Dataset items

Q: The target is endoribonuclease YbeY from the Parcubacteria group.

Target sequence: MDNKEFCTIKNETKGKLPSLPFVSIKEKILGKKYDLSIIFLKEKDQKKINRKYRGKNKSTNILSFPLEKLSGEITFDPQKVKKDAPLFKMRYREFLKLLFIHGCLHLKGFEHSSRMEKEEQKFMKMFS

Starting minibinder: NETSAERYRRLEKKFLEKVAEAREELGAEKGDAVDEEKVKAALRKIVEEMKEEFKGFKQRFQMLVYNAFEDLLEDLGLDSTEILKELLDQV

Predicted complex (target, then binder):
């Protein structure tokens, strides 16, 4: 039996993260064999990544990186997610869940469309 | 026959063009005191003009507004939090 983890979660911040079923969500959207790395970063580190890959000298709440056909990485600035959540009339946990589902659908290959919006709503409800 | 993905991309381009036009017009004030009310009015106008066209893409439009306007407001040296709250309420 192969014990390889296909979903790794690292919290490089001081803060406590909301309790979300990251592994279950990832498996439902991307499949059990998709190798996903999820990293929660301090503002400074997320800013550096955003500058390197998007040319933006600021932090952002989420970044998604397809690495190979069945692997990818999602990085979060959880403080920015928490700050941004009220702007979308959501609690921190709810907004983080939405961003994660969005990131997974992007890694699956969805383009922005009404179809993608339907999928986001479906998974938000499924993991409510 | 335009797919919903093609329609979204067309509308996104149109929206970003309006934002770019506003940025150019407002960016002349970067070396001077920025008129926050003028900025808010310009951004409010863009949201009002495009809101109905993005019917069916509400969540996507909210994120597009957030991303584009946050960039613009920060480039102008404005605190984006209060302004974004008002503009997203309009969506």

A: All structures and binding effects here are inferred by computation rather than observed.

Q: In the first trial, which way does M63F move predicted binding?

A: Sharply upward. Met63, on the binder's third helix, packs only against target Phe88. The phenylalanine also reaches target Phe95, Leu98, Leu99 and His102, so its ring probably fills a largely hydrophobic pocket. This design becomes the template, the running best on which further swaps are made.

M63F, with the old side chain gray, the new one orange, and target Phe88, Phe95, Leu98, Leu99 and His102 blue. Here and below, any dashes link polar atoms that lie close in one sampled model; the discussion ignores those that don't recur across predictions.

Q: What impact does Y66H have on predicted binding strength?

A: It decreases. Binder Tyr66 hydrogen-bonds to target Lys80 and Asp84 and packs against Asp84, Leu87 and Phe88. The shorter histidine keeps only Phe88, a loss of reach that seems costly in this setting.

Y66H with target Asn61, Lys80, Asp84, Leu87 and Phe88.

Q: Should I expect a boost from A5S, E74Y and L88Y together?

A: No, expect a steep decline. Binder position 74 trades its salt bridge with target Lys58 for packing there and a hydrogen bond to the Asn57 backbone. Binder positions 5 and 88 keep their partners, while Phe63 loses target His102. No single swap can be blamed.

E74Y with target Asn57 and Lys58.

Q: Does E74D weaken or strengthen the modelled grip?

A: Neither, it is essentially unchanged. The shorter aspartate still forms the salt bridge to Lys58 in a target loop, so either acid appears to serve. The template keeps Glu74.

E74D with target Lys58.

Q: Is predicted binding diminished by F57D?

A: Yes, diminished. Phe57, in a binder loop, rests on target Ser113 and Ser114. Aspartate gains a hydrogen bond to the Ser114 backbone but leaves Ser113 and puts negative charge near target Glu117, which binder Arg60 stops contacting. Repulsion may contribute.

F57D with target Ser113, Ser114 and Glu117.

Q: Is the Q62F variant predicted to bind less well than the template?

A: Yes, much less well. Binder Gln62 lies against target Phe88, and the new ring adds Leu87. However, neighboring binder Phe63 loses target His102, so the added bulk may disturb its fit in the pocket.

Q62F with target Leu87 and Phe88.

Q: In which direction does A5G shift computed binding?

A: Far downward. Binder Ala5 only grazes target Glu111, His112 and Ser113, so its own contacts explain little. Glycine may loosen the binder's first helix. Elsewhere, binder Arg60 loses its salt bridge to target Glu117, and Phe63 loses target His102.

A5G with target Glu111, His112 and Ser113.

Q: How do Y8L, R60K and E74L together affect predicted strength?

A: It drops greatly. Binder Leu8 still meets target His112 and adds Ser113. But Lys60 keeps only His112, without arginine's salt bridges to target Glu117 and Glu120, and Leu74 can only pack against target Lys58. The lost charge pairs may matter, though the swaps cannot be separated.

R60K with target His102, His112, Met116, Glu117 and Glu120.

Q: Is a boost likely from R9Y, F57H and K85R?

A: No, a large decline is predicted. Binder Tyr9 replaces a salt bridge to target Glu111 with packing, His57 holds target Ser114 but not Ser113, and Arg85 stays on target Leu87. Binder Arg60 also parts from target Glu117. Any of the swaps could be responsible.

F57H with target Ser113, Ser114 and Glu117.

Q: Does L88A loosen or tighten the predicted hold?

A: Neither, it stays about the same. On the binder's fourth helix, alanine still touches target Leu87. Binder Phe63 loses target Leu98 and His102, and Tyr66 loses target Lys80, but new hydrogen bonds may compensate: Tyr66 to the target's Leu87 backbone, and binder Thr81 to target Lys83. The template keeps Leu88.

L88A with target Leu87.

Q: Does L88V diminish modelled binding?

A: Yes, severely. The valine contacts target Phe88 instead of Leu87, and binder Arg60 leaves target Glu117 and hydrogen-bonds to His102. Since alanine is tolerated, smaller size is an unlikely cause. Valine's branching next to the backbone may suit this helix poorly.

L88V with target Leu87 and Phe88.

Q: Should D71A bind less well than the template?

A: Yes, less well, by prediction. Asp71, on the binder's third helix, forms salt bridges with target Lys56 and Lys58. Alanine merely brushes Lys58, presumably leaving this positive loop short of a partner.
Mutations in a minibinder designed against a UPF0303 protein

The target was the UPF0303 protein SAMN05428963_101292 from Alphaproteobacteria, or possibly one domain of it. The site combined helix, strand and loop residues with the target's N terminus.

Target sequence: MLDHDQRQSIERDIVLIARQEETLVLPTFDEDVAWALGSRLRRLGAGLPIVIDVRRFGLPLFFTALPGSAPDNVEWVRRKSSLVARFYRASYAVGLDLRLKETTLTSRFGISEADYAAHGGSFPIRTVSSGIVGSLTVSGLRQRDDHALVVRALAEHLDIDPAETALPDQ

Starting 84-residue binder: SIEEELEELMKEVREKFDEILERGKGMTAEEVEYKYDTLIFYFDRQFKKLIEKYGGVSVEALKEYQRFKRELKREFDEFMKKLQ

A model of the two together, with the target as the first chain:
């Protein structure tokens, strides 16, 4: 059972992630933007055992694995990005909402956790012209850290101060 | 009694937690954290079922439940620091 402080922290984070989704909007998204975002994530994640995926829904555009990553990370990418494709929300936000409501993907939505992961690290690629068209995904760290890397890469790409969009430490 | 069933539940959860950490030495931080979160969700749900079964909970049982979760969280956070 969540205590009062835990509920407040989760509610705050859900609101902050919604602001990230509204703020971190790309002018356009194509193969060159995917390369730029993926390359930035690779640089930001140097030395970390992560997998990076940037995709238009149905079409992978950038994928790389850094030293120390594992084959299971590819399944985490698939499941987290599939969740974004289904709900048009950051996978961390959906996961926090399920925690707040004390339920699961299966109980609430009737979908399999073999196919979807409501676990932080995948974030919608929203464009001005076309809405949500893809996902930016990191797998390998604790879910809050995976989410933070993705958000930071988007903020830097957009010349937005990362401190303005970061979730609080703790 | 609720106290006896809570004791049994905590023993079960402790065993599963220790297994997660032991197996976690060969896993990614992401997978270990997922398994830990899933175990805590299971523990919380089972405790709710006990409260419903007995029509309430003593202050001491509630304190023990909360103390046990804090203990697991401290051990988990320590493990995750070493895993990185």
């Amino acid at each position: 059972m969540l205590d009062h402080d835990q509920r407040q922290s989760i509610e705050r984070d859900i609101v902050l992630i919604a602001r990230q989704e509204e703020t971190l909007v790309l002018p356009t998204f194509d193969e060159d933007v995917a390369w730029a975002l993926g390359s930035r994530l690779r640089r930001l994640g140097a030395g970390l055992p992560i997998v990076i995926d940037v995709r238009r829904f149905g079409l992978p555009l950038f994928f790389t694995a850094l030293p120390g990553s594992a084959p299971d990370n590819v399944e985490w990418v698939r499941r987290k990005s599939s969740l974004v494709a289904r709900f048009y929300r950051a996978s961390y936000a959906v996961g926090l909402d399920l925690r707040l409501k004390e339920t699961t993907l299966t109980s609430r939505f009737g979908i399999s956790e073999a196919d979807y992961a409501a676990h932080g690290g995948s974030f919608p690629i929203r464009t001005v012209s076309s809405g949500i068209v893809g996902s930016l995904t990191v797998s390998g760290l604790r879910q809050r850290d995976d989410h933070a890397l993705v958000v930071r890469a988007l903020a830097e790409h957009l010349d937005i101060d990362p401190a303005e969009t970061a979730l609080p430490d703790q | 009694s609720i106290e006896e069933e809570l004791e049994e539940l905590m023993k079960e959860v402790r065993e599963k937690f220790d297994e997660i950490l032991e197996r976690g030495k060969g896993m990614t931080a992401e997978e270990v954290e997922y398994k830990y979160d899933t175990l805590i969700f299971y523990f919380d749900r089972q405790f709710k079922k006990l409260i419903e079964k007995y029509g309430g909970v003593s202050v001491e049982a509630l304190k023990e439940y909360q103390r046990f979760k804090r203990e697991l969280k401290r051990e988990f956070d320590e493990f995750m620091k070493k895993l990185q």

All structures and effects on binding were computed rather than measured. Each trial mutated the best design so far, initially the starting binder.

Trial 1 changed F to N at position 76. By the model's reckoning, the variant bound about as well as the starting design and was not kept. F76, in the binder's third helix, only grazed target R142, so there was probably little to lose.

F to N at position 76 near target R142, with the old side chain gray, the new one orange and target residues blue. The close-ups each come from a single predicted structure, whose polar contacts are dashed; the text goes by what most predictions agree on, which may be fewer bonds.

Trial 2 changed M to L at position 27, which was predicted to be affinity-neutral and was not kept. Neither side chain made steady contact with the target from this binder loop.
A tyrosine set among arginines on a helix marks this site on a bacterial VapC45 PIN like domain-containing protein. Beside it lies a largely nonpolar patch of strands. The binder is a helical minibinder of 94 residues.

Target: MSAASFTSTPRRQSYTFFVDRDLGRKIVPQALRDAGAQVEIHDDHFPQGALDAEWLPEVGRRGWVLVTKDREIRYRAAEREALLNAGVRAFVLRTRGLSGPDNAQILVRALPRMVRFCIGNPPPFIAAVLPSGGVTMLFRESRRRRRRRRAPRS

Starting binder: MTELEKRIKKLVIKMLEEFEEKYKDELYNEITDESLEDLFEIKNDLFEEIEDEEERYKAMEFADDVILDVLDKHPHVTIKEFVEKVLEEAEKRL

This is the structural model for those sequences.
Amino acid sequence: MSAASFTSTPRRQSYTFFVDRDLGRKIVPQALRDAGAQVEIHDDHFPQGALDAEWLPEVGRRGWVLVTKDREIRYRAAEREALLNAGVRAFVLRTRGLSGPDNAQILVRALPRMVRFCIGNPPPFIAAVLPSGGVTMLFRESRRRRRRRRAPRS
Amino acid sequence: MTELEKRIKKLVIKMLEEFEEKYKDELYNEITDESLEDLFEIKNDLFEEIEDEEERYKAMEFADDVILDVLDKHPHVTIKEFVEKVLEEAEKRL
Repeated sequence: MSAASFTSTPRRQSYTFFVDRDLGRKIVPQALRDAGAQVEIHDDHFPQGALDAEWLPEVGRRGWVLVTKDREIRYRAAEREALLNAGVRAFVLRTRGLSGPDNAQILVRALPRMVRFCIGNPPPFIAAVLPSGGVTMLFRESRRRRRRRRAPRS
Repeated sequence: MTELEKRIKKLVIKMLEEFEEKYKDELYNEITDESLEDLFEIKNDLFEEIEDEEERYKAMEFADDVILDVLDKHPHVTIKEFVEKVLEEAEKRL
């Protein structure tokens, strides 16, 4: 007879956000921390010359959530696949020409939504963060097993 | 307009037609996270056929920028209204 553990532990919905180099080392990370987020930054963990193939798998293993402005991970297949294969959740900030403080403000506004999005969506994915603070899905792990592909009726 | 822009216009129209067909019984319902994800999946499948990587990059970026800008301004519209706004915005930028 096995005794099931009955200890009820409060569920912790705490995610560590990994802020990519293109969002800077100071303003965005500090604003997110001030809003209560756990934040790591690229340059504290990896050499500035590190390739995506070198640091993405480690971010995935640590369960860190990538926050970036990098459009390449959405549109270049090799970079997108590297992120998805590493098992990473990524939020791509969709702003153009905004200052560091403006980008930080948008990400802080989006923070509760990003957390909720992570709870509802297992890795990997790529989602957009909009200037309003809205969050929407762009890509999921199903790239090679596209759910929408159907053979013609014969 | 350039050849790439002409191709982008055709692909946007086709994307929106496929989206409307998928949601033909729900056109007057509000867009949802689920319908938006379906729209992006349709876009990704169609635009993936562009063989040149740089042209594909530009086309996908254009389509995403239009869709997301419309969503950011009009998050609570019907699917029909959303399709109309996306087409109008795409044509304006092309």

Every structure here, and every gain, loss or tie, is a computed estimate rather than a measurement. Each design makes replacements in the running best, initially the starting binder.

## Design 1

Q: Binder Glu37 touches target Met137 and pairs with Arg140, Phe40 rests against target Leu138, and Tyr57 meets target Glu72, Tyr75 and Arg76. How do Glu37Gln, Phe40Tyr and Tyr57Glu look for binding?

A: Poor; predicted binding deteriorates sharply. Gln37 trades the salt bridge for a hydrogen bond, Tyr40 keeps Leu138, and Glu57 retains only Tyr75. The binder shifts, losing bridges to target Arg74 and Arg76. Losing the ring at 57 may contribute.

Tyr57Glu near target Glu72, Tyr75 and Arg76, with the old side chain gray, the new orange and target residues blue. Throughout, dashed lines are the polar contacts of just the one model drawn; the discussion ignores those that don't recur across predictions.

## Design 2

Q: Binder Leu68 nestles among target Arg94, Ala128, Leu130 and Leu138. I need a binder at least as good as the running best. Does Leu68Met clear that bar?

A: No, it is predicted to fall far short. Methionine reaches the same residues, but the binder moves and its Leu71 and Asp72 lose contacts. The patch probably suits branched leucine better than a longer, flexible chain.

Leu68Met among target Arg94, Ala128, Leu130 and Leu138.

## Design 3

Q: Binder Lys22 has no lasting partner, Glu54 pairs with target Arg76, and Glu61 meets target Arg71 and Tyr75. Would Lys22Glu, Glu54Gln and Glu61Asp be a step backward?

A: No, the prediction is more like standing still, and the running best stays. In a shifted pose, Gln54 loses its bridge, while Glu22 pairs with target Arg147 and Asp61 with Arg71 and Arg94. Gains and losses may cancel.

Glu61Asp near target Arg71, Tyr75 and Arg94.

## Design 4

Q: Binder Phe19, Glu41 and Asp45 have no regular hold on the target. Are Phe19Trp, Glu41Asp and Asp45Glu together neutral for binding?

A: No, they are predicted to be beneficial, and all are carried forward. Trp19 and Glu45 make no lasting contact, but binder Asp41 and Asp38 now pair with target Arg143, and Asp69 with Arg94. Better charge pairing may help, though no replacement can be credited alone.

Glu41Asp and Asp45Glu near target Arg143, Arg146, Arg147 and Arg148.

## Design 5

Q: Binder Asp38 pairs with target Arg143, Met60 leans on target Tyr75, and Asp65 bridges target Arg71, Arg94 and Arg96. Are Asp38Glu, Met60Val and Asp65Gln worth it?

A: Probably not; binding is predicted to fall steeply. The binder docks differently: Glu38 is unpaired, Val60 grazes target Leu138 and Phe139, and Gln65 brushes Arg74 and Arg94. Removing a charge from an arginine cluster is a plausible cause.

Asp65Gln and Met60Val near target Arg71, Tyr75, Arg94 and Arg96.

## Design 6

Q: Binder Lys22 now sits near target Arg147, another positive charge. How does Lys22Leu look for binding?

■ PROBLEM TO WORK ON ■
Only the lines from the one with "## Design 5" through the end of the data should be printed, each exactly as it appears.

■ RESPONSE TO THE TASK ■
## Design 5

Q: Binder Asp38 pairs with target Arg143, Met60 leans on target Tyr75, and Asp65 bridges target Arg71, Arg94 and Arg96. Are Asp38Glu, Met60Val and Asp65Gln worth it?

A: Probably not; binding is predicted to fall steeply. The binder docks differently: Glu38 is unpaired, Val60 grazes target Leu138 and Phe139, and Gln65 brushes Arg74 and Arg94. Removing a charge from an arginine cluster is a plausible cause.

Asp65Gln and Met60Val near target Arg71, Tyr75, Arg94 and Arg96.

## Design 6

Q: Binder Lys22 now sits near target Arg147, another positive charge. How does Lys22Leu look for binding?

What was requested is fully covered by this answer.